AVAILABLE DATA START

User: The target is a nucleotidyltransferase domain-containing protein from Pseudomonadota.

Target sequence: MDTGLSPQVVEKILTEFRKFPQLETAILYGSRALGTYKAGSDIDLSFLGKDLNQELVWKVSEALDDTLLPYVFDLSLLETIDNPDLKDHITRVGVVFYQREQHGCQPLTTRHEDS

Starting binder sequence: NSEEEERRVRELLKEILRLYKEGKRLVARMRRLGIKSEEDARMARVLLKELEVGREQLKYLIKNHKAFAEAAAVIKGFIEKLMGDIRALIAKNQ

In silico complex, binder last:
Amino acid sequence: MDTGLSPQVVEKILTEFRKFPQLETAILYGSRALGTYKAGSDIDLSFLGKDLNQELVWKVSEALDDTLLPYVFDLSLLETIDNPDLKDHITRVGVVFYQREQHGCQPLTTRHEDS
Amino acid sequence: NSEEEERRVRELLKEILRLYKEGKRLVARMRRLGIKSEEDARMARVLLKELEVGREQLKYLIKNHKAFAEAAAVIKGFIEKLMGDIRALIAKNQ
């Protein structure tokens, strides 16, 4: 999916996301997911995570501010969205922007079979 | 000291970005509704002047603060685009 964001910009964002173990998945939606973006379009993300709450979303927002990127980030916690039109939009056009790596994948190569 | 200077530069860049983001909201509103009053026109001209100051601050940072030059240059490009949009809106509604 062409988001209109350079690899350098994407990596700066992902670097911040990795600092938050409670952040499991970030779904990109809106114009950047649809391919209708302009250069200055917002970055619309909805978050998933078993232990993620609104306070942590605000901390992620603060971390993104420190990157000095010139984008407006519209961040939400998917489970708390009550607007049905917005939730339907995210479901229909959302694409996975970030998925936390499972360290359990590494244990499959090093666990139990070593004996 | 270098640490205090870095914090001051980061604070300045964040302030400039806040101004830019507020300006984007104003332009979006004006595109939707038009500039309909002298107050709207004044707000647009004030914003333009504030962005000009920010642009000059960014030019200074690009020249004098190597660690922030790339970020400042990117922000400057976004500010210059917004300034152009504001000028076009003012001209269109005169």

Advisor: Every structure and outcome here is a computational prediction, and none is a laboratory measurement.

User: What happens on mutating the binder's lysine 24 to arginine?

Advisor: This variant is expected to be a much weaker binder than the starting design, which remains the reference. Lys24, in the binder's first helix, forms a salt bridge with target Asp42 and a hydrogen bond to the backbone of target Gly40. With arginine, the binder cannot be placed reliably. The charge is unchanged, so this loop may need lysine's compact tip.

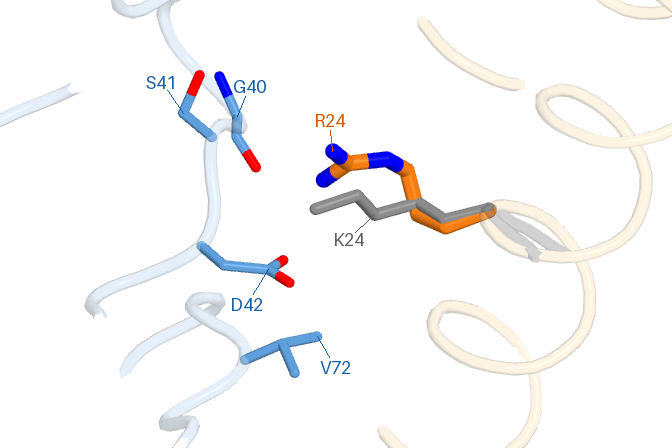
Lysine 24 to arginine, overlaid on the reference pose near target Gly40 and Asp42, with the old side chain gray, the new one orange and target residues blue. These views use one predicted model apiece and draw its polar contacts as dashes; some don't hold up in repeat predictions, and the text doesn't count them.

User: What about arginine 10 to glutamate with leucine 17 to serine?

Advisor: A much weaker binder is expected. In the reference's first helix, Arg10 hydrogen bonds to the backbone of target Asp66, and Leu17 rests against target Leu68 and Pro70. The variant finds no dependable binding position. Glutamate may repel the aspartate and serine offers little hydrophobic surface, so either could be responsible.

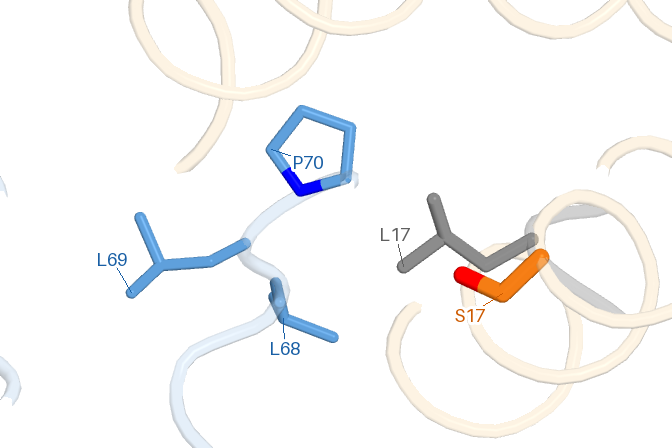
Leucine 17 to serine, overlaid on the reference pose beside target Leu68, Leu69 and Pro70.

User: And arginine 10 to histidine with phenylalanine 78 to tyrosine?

AVAILABLE DATA END

[ASSIGNED TASK]
Please transcribe the data above without changes, from its first line to its "User: What happens" line, and leave out anything past that.

[WRITTEN ANSWER]
User: The target is a nucleotidyltransferase domain-containing protein from Pseudomonadota.

Target sequence: MDTGLSPQVVEKILTEFRKFPQLETAILYGSRALGTYKAGSDIDLSFLGKDLNQELVWKVSEALDDTLLPYVFDLSLLETIDNPDLKDHITRVGVVFYQREQHGCQPLTTRHEDS

Starting binder sequence: NSEEEERRVRELLKEILRLYKEGKRLVARMRRLGIKSEEDARMARVLLKELEVGREQLKYLIKNHKAFAEAAAVIKGFIEKLMGDIRALIAKNQ

In silico complex, binder last:
Amino acid sequence: MDTGLSPQVVEKILTEFRKFPQLETAILYGSRALGTYKAGSDIDLSFLGKDLNQELVWKVSEALDDTLLPYVFDLSLLETIDNPDLKDHITRVGVVFYQREQHGCQPLTTRHEDS
Amino acid sequence: NSEEEERRVRELLKEILRLYKEGKRLVARMRRLGIKSEEDARMARVLLKELEVGREQLKYLIKNHKAFAEAAAVIKGFIEKLMGDIRALIAKNQ
């Protein structure tokens, strides 16, 4: 999916996301997911995570501010969205922007079979 | 000291970005509704002047603060685009 964001910009964002173990998945939606973006379009993300709450979303927002990127980030916690039109939009056009790596994948190569 | 200077530069860049983001909201509103009053026109001209100051601050940072030059240059490009949009809106509604 062409988001209109350079690899350098994407990596700066992902670097911040990795600092938050409670952040499991970030779904990109809106114009950047649809391919209708302009250069200055917002970055619309909805978050998933078993232990993620609104306070942590605000901390992620603060971390993104420190990157000095010139984008407006519209961040939400998917489970708390009550607007049905917005939730339907995210479901229909959302694409996975970030998925936390499972360290359990590494244990499959090093666990139990070593004996 | 270098640490205090870095914090001051980061604070300045964040302030400039806040101004830019507020300006984007104003332009979006004006595109939707038009500039309909002298107050709207004044707000647009004030914003333009504030962005000009920010642009000059960014030019200074690009020249004098190597660690922030790339970020400042990117922000400057976004500010210059917004300034152009504001000028076009003012001209269109005169």

Advisor: Every structure and outcome here is a computational prediction, and none is a laboratory measurement.

User: What happens on mutating the binder's lysine 24 to arginine?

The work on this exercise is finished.